-------- Data in this exercise --------

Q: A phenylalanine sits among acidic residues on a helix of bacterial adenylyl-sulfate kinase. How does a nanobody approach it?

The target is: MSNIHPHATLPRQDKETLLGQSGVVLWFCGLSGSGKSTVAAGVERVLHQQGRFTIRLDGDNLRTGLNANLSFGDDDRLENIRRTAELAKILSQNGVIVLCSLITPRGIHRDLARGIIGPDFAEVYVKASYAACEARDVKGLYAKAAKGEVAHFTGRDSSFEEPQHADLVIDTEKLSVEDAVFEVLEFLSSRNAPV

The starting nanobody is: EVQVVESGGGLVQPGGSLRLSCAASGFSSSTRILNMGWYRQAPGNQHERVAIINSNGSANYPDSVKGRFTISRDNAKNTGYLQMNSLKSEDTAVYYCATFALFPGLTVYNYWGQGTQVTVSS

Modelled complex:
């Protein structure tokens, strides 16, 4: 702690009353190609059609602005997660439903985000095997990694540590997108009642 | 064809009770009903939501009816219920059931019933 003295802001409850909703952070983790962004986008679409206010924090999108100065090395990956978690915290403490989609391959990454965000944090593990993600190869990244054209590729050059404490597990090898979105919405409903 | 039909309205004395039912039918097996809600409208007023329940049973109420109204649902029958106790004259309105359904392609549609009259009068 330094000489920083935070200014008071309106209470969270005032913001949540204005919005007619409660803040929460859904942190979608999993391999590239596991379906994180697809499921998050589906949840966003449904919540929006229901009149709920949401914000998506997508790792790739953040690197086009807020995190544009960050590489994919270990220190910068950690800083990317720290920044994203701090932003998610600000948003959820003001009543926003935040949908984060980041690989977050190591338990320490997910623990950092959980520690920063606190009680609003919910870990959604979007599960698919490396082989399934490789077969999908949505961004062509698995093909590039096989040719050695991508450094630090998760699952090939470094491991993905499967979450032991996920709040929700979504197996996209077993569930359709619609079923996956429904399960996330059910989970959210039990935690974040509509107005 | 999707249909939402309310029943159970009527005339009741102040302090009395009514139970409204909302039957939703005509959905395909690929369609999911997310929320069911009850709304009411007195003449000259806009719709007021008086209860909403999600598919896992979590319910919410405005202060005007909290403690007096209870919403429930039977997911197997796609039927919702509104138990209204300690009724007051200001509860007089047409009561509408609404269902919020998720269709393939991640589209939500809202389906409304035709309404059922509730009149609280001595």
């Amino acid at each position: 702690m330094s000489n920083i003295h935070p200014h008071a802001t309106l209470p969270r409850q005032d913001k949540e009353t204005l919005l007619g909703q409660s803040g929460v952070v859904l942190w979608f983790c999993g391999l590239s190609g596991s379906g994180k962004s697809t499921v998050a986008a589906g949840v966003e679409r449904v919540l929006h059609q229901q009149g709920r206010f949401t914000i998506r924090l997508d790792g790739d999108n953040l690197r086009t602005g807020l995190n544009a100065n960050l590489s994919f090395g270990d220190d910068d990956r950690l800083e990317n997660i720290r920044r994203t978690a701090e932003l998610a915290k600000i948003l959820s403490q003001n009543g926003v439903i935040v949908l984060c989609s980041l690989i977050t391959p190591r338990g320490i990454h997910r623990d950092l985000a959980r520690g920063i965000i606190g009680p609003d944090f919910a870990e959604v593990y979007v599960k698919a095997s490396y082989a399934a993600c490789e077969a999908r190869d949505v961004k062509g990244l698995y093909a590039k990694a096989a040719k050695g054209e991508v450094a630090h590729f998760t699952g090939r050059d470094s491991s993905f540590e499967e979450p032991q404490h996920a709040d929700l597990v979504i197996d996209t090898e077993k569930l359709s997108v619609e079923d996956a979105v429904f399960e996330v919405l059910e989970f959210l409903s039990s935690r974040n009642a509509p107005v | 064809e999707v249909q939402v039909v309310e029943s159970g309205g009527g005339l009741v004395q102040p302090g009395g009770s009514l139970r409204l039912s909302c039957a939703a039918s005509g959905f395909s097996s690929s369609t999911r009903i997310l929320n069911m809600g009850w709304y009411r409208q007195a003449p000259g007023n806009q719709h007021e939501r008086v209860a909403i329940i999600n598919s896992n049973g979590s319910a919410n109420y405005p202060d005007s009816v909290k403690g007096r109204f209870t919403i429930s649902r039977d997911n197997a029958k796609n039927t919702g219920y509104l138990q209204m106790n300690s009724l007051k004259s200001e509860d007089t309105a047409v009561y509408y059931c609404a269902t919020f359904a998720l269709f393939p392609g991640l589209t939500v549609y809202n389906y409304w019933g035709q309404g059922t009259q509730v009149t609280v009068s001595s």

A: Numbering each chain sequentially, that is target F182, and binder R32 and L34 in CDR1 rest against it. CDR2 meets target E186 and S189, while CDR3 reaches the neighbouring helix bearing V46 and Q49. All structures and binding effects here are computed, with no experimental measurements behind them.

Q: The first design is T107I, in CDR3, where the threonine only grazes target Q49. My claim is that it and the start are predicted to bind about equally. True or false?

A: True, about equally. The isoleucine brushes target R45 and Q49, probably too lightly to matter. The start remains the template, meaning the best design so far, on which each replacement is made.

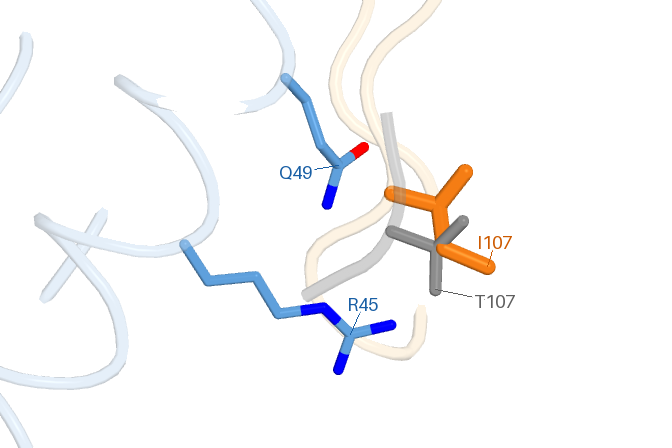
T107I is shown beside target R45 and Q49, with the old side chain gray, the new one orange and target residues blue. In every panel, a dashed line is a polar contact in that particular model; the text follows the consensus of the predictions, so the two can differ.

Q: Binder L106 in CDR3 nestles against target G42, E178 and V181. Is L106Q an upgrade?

--------

### About this exercise
Write only the number of lines in the data above that include "nanobody".

### Answer to this task
2